A castle was home to many people. Inside its walls, in a large central building made of stone, lived a noble, his family, and his knights. Servants and soldiers belonging to the noble lived outside in the courtyard or bailey, in a cluster of small wooden buildings. Here food was prepared, tools and arms were made and repaired. If the people who lived inside the castle walls wanted to go outside them, they crossed a drawbridge which was kept lowered by day, except in times of war.
The legal concept of 'citizenship' as we now know it arose during this time, and the technical term for citizen literally meant "one who lived inside the walls of the castle" (Bürger). Some large castles would have well over a hundred permanent residents, and thus truly be societies unto themselves. This arrangement arose from the defensive needs immediately after the fall of the Roman Empire in the year 476. When the Middle Ages fully emerged, the actually need for this physical security diminished, but the castle remained as a symbol. Yet the society of those who lived in the village surrounded by the protective walls interacted with those who lived in the less secure world beyond:
Outside the castle walls lived peasants in their huts. If there was an attack, they protected themselves by fleeing over the drawbridge and inside. These peasants were known as serfs and they worked the noble's land.
Indeed, the noble was obliged, by common law and by sacred oath, to offer protection to the serfs who lived outside the walls. Here we see a truly Medieval notion: the moral and legal duty to assist in the defense of others. Although this setup may seem strange or romantic to us, "such a way of life" was
the only sensible arrangement. It came about because of events that happened hundreds of years before, when the Roman Empire collapsed.
Determined both to rescue themselves from the chaos of a power vacuum, and to build a more reasonable society than the Romans had, the people of central Europe observed first-hand the fall of the empire, and took from the old Roman structure the few ideas which were practical; abandoning other, less useful, Roman patterns, they fabricated the remainder of their new social order from their inherited Germanic traditions. (By way of explanation, most of the cultures of central and western Europe were Germanic, but not German: France is named after the Frankish dynasties, the Germanic royal families who ruled it; England's language and culture were nearly identical to those of central Europe until the invasions of 1066 A.D. and later.)
The northern tribes that settled on the Roman lands in Europe were bands of fighters who followed one leader in battle.
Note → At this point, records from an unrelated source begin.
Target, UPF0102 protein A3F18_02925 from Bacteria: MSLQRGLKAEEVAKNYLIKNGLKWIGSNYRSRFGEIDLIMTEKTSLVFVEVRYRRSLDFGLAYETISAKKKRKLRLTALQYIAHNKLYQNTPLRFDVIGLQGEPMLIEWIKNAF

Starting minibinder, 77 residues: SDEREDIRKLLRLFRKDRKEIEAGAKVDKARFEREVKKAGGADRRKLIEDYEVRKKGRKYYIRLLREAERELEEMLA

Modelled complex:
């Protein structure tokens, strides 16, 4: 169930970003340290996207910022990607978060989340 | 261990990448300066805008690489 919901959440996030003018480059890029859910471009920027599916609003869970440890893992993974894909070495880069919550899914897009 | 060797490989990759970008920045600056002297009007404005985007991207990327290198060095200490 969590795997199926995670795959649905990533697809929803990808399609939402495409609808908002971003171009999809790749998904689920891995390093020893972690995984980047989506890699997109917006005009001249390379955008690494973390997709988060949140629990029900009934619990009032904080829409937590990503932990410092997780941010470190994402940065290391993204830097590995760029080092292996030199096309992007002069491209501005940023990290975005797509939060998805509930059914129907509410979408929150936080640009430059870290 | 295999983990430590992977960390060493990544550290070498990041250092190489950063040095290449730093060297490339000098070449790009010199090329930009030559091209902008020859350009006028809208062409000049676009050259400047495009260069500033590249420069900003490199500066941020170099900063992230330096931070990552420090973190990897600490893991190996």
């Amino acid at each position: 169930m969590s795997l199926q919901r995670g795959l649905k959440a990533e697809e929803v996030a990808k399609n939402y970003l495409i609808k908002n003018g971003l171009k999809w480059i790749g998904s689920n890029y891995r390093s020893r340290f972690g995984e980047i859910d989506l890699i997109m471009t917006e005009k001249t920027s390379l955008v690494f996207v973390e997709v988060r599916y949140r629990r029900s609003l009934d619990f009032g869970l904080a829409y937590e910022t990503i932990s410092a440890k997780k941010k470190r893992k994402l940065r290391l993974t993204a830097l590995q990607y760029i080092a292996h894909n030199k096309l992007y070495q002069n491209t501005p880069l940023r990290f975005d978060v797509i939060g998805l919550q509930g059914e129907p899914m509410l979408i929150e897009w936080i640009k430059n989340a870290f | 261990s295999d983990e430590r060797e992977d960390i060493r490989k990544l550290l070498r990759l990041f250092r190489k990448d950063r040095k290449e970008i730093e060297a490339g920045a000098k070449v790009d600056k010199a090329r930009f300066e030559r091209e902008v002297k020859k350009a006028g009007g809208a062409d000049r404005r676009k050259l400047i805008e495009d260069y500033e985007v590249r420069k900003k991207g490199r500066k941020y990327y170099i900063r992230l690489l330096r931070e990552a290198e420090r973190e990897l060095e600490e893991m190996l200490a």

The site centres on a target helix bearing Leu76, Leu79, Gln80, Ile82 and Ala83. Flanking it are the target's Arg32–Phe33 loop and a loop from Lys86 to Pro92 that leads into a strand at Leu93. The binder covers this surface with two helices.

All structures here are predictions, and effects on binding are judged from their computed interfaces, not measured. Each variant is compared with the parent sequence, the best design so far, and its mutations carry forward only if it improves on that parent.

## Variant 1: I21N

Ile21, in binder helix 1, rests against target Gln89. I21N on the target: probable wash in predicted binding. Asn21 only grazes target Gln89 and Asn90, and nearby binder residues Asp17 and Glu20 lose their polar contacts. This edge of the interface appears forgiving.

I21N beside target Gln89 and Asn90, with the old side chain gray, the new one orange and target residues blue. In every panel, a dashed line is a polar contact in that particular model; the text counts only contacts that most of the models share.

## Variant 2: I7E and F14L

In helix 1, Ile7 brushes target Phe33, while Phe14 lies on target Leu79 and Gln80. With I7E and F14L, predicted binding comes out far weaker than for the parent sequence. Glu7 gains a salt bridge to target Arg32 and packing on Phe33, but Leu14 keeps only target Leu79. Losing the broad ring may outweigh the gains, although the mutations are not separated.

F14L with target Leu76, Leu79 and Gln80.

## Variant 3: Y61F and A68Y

In return, the leader or chief supported his fighting men with what he took from the people he conquered. This system of personal loyalty to a chief was the basis for a way of living called feudalism.
Feudalism sometimes has a bad image in older history books: the word 'feudal' is even sometimes used in a negative sense. In reality, the feudal system offered a vast improvement over the political structures of the Roman empire. A centralized system, the old empire was unapproachable for those living out in the countryside; the emperor gave absolute commands, and no questioning or negotiating was possible. In feudalism, a de-centralized system, a local 'lord' was approachable - you could negotiate with him, and his authority was based on negotiation with those below him and those above him: a flexible system.

In this way, feudalism was also superior to the absolute monarchies which would follow it in later centuries. An autocrat like Louis XIV would not have been possible in a feudal system.

Feudalism, or the feudal system, as it was often called, grew gradually. In the very beginning, each lord had his vassals, or followers, who lived in his castle as a kind of personal bodyguard. Maintaining his vassals was very expensive for the lord. So when his vassals wanted lands and castles of their own, the lord was glad to assign holdings to them.
In this way, the lord's vassals got their own estates, could support themselves, and so relieved the lord of significant expenses.